» WHAT THE EXERCISE ASKS: Copy out, from the entries below, each line that holds the string "molybdopterin".
********
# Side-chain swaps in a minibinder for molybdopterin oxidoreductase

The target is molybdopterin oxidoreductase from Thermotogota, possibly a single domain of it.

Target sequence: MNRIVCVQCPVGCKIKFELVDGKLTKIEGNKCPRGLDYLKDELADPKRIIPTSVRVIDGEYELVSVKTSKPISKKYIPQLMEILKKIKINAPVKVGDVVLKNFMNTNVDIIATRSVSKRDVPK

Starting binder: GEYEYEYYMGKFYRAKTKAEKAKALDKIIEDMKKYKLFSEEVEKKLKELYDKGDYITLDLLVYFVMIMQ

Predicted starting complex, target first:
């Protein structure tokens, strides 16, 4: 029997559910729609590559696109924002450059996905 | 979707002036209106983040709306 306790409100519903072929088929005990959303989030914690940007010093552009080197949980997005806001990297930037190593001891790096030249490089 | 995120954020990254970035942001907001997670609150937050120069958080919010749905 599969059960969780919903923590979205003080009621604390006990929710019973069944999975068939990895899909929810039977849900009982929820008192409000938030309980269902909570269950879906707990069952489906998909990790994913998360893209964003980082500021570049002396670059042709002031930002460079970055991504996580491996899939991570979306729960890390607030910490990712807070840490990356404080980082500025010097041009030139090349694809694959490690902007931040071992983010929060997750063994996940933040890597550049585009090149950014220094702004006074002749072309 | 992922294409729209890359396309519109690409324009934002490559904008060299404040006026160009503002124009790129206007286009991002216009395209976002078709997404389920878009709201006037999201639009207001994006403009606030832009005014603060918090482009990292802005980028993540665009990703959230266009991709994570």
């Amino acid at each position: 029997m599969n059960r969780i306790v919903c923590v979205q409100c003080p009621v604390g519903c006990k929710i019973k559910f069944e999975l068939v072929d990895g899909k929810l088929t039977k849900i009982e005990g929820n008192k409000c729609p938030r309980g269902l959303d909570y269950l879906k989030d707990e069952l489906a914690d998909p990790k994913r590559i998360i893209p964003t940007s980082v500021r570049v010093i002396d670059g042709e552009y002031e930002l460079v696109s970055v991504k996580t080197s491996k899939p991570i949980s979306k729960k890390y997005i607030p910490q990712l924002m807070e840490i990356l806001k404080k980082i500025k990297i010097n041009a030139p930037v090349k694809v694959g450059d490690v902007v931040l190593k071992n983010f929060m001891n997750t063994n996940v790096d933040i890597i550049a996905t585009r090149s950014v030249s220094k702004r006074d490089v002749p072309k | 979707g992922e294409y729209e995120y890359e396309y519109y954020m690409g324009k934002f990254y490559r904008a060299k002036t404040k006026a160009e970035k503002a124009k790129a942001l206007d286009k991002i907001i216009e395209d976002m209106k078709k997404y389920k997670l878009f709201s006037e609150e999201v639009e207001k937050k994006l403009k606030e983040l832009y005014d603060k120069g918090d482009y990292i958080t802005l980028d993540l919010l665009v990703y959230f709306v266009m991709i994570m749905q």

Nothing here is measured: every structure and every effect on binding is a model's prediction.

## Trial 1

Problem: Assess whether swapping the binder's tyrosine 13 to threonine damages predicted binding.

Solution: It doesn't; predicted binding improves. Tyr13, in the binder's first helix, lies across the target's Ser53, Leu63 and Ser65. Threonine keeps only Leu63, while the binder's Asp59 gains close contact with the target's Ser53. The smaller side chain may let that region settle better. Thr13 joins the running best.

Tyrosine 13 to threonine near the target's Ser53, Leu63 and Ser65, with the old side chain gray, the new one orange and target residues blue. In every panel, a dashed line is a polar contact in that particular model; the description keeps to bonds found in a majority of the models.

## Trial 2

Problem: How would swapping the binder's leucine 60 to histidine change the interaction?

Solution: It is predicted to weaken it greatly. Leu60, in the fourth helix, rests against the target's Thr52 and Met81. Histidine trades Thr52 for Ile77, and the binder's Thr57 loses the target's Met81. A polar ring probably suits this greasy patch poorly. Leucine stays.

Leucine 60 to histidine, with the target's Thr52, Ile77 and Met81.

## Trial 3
********
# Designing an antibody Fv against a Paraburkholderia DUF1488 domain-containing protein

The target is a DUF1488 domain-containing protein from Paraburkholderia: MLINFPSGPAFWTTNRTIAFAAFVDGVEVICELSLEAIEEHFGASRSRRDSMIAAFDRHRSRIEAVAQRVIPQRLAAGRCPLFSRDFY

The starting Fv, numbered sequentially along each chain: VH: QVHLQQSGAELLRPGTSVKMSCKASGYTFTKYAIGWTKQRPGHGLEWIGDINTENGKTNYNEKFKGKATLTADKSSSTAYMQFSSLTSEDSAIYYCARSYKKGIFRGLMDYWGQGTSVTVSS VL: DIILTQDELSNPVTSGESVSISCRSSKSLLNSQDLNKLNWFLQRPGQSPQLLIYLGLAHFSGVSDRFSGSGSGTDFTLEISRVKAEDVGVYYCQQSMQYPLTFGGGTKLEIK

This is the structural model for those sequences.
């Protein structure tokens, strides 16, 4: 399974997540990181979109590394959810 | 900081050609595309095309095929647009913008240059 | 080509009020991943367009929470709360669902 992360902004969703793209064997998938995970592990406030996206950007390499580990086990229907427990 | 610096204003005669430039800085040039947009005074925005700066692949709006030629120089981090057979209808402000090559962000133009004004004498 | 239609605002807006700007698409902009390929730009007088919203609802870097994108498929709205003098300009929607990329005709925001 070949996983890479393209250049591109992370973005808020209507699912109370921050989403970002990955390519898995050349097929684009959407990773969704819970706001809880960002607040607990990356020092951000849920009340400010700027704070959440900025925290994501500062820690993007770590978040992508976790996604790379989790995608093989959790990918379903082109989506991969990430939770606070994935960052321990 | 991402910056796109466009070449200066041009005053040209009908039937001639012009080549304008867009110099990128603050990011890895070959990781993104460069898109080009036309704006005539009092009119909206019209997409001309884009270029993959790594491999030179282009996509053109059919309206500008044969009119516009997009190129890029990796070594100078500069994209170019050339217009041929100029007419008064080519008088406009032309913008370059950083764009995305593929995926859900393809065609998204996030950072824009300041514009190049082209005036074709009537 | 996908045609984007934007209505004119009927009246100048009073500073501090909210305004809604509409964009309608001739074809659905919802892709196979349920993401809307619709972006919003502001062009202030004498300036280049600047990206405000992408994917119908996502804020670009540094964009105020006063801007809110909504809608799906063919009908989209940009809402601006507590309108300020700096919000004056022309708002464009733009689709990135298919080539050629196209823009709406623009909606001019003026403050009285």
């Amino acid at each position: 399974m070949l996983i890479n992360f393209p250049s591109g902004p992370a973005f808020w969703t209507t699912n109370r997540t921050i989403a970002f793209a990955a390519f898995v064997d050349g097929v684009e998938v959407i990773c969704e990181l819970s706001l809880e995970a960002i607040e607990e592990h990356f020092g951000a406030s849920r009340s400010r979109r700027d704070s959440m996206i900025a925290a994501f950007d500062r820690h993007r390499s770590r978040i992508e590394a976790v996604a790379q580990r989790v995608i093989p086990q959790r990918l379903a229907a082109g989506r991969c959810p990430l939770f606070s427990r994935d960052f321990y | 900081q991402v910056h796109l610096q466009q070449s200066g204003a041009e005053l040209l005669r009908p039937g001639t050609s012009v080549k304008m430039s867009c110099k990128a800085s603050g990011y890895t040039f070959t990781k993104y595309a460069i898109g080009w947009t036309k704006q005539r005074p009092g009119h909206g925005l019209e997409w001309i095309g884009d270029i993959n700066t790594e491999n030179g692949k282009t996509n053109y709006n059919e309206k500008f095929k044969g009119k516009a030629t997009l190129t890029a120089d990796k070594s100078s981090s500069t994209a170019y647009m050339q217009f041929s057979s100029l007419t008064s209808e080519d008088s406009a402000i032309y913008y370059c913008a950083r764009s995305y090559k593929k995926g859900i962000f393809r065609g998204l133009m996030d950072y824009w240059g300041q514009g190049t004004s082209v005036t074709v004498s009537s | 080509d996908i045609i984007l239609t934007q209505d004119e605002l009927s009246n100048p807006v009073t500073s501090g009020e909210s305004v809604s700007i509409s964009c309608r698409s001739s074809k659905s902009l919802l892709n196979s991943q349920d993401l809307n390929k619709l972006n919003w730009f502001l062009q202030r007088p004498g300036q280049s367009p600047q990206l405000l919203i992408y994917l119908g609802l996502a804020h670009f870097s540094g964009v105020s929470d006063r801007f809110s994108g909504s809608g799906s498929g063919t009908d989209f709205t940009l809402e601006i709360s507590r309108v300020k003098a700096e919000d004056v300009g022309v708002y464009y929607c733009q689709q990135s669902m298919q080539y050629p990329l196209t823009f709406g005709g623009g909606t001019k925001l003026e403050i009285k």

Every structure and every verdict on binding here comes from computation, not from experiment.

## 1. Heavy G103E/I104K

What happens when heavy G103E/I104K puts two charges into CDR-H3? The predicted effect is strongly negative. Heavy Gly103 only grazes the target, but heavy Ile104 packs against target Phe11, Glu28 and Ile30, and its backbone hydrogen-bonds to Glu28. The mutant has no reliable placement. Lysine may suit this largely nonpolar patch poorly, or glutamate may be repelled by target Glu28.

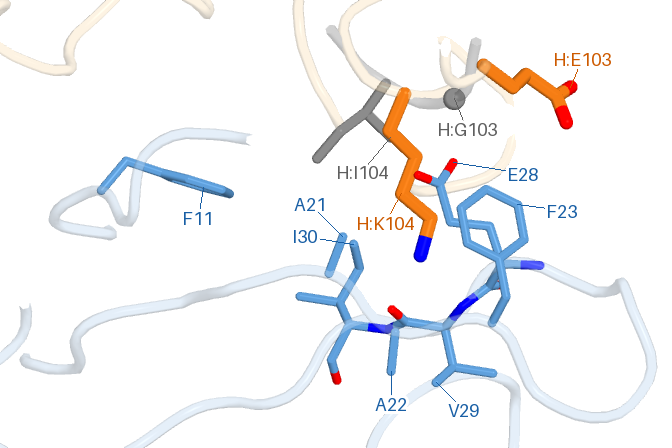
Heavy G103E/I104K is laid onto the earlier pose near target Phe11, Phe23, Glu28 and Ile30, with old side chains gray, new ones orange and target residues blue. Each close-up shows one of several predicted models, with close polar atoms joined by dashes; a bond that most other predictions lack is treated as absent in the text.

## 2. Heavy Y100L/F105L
********
» RESPONSE TO THIS TASK:
# Side-chain swaps in a minibinder for molybdopterin oxidoreductase
The target is molybdopterin oxidoreductase from Thermotogota, possibly a single domain of it.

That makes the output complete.